§ ABOUT THIS TASK
Any picture among the records should be left out, please; retype the rest exactly.

§ DATA

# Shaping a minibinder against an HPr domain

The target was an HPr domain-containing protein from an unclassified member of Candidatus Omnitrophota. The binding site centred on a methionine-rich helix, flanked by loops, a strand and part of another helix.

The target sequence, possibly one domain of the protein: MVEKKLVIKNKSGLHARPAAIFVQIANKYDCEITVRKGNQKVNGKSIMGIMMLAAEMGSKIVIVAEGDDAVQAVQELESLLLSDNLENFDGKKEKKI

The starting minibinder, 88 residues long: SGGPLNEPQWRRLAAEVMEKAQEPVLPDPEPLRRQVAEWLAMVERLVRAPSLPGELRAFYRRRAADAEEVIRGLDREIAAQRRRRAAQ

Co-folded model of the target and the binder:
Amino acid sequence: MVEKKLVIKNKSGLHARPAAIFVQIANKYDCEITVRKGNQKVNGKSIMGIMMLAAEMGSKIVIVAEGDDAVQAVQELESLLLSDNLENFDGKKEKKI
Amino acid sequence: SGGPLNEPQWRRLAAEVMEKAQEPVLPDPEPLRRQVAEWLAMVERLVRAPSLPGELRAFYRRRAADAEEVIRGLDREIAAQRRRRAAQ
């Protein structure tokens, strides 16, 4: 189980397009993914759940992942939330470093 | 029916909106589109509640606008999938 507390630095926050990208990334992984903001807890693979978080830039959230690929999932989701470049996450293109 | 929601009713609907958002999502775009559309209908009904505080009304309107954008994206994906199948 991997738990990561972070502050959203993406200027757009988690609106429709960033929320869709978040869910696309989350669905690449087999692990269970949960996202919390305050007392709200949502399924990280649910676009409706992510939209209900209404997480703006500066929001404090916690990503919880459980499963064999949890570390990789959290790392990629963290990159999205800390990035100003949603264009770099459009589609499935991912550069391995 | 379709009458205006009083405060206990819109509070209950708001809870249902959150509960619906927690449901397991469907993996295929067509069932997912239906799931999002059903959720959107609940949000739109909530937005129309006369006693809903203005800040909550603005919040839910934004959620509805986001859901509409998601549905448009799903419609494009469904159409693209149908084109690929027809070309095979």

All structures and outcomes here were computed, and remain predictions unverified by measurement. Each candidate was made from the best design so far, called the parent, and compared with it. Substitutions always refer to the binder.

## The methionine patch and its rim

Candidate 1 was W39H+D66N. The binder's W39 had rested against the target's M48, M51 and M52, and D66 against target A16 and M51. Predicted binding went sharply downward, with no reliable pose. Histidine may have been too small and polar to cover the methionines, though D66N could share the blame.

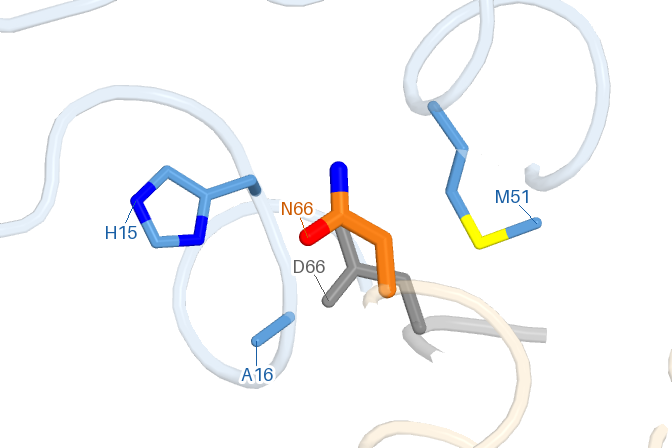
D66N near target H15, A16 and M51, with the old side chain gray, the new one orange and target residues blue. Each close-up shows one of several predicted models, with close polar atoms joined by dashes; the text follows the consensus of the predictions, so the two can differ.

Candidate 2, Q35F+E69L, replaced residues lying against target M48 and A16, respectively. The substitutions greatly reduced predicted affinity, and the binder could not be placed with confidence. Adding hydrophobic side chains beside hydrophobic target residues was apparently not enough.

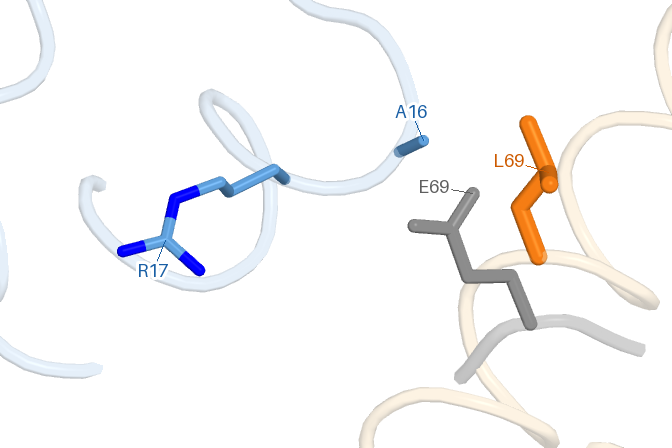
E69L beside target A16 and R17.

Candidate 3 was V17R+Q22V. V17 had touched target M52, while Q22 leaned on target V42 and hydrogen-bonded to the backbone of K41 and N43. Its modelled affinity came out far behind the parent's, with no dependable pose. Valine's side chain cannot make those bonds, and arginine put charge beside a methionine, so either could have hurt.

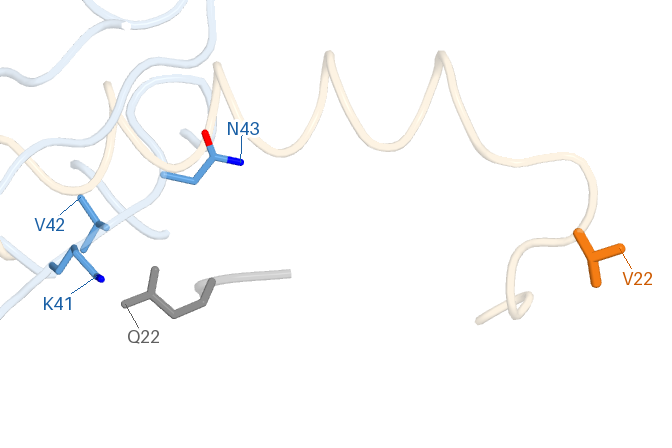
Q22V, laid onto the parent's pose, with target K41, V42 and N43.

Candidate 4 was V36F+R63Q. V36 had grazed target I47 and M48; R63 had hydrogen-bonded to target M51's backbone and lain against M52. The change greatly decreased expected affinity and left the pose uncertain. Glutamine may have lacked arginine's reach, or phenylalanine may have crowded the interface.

§ YOUR SOLUTION
# Shaping a minibinder against an HPr domain

The target was an HPr domain-containing protein from an unclassified member of Candidatus Omnitrophota. The binding site centred on a methionine-rich helix, flanked by loops, a strand and part of another helix.

The target sequence, possibly one domain of the protein: MVEKKLVIKNKSGLHARPAAIFVQIANKYDCEITVRKGNQKVNGKSIMGIMMLAAEMGSKIVIVAEGDDAVQAVQELESLLLSDNLENFDGKKEKKI

The starting minibinder, 88 residues long: SGGPLNEPQWRRLAAEVMEKAQEPVLPDPEPLRRQVAEWLAMVERLVRAPSLPGELRAFYRRRAADAEEVIRGLDREIAAQRRRRAAQ

Co-folded model of the target and the binder:
Amino acid sequence: MVEKKLVIKNKSGLHARPAAIFVQIANKYDCEITVRKGNQKVNGKSIMGIMMLAAEMGSKIVIVAEGDDAVQAVQELESLLLSDNLENFDGKKEKKI
Amino acid sequence: SGGPLNEPQWRRLAAEVMEKAQEPVLPDPEPLRRQVAEWLAMVERLVRAPSLPGELRAFYRRRAADAEEVIRGLDREIAAQRRRRAAQ
């Protein structure tokens, strides 16, 4: 189980397009993914759940992942939330470093 | 029916909106589109509640606008999938 507390630095926050990208990334992984903001807890693979978080830039959230690929999932989701470049996450293109 | 929601009713609907958002999502775009559309209908009904505080009304309107954008994206994906199948 991997738990990561972070502050959203993406200027757009988690609106429709960033929320869709978040869910696309989350669905690449087999692990269970949960996202919390305050007392709200949502399924990280649910676009409706992510939209209900209404997480703006500066929001404090916690990503919880459980499963064999949890570390990789959290790392990629963290990159999205800390990035100003949603264009770099459009589609499935991912550069391995 | 379709009458205006009083405060206990819109509070209950708001809870249902959150509960619906927690449901397991469907993996295929067509069932997912239906799931999002059903959720959107609940949000739109909530937005129309006369006693809903203005800040909550603005919040839910934004959620509805986001859901509409998601549905448009799903419609494009469904159409693209149908084109690929027809070309095979």

All structures and outcomes here were computed, and remain predictions unverified by measurement. Each candidate was made from the best design so far, called the parent, and compared with it. Substitutions always refer to the binder.

## The methionine patch and its rim

Candidate 1 was W39H+D66N. The binder's W39 had rested against the target's M48, M51 and M52, and D66 against target A16 and M51. Predicted binding went sharply downward, with no reliable pose. Histidine may have been too small and polar to cover the methionines, though D66N could share the blame.

D66N near target H15, A16 and M51, with the old side chain gray, the new one orange and target residues blue. Each close-up shows one of several predicted models, with close polar atoms joined by dashes; the text follows the consensus of the predictions, so the two can differ.

Candidate 2, Q35F+E69L, replaced residues lying against target M48 and A16, respectively. The substitutions greatly reduced predicted affinity, and the binder could not be placed with confidence. Adding hydrophobic side chains beside hydrophobic target residues was apparently not enough.

E69L beside target A16 and R17.

Candidate 3 was V17R+Q22V. V17 had touched target M52, while Q22 leaned on target V42 and hydrogen-bonded to the backbone of K41 and N43. Its modelled affinity came out far behind the parent's, with no dependable pose. Valine's side chain cannot make those bonds, and arginine put charge beside a methionine, so either could have hurt.

Q22V, laid onto the parent's pose, with target K41, V42 and N43.

Candidate 4 was V36F+R63Q. V36 had grazed target I47 and M48; R63 had hydrogen-bonded to target M51's backbone and lain against M52. The change greatly decreased expected affinity and left the pose uncertain. Glutamine may have lacked arginine's reach, or phenylalanine may have crowded the interface.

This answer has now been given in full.